[Start of section]

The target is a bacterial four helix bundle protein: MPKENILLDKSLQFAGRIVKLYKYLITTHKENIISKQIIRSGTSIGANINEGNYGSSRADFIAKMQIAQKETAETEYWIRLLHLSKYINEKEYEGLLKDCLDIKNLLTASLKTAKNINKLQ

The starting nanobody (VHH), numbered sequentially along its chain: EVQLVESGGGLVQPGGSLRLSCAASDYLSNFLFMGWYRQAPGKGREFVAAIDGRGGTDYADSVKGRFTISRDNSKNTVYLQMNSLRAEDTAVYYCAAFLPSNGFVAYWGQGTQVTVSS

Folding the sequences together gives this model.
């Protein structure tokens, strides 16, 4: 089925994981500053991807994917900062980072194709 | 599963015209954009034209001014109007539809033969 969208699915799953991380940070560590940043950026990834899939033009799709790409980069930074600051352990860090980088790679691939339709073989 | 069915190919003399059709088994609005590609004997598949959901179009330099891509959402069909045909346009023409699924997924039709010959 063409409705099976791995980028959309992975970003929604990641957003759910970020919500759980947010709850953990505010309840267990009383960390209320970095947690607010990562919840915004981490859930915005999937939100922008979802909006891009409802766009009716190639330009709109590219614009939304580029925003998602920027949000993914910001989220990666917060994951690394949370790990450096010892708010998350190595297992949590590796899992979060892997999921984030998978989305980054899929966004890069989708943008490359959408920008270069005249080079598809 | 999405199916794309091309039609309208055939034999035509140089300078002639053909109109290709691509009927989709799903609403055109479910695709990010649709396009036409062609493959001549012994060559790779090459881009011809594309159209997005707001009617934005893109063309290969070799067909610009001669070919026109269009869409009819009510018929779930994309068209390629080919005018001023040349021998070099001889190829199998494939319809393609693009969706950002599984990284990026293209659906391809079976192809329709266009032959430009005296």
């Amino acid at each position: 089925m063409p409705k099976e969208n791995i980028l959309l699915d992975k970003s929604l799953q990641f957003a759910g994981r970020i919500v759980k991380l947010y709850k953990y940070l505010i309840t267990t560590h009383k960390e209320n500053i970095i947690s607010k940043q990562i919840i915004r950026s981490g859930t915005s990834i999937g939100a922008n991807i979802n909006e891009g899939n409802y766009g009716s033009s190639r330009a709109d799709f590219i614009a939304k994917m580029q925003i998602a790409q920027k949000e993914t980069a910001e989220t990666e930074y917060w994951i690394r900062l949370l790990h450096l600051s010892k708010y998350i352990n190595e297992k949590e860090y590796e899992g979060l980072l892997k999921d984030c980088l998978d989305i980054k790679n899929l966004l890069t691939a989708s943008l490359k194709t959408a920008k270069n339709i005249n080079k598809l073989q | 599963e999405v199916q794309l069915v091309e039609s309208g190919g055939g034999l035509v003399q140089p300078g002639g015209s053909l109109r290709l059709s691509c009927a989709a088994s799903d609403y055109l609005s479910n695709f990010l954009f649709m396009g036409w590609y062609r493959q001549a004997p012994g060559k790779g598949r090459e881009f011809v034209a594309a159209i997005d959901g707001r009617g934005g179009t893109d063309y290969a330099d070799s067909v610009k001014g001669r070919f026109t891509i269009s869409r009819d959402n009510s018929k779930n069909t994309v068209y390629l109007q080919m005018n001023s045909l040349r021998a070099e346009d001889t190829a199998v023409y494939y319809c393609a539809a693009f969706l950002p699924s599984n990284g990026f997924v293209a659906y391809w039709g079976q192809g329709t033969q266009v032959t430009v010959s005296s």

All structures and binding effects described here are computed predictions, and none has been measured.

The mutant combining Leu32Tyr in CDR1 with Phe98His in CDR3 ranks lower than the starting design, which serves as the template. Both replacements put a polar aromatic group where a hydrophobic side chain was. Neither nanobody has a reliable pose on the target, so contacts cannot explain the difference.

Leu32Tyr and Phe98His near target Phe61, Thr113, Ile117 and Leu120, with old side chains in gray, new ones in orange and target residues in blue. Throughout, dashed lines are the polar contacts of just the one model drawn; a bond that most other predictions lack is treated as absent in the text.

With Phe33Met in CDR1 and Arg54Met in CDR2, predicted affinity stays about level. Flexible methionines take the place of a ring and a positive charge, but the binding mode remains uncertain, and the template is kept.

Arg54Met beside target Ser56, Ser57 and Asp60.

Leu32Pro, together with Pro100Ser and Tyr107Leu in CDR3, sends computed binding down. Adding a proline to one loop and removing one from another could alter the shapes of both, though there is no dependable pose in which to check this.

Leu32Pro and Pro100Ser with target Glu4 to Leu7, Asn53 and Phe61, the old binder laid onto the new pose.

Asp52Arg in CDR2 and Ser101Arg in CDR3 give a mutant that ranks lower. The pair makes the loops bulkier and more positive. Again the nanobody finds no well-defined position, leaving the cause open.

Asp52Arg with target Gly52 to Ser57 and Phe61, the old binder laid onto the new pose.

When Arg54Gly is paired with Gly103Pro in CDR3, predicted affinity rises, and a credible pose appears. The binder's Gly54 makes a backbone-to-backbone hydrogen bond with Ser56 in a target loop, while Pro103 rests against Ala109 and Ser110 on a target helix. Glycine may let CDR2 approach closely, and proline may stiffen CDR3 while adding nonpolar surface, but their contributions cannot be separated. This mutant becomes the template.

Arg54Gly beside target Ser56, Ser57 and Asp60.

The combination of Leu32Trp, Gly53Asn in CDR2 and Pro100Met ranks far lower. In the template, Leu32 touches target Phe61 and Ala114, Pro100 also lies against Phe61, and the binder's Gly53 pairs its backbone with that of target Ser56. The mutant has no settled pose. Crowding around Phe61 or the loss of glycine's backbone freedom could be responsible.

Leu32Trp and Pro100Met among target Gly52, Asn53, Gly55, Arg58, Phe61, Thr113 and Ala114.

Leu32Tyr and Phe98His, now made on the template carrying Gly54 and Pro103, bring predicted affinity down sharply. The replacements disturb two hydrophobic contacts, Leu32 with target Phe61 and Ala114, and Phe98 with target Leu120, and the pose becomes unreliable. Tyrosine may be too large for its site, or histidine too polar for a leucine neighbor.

[End of section]

> [What to produce]
The required output is the line containing "When Arg54Gly is" through the last line of the records above, each copied exactly and nothing more.

> [Answer box]
When Arg54Gly is paired with Gly103Pro in CDR3, predicted affinity rises, and a credible pose appears. The binder's Gly54 makes a backbone-to-backbone hydrogen bond with Ser56 in a target loop, while Pro103 rests against Ala109 and Ser110 on a target helix. Glycine may let CDR2 approach closely, and proline may stiffen CDR3 while adding nonpolar surface, but their contributions cannot be separated. This mutant becomes the template.

Arg54Gly beside target Ser56, Ser57 and Asp60.

The combination of Leu32Trp, Gly53Asn in CDR2 and Pro100Met ranks far lower. In the template, Leu32 touches target Phe61 and Ala114, Pro100 also lies against Phe61, and the binder's Gly53 pairs its backbone with that of target Ser56. The mutant has no settled pose. Crowding around Phe61 or the loss of glycine's backbone freedom could be responsible.

Leu32Trp and Pro100Met among target Gly52, Asn53, Gly55, Arg58, Phe61, Thr113 and Ala114.

Leu32Tyr and Phe98His, now made on the template carrying Gly54 and Pro103, bring predicted affinity down sharply. The replacements disturb two hydrophobic contacts, Leu32 with target Phe61 and Ala114, and Phe98 with target Leu120, and the pose becomes unreliable. Tyrosine may be too large for its site, or histidine too polar for a leucine neighbor.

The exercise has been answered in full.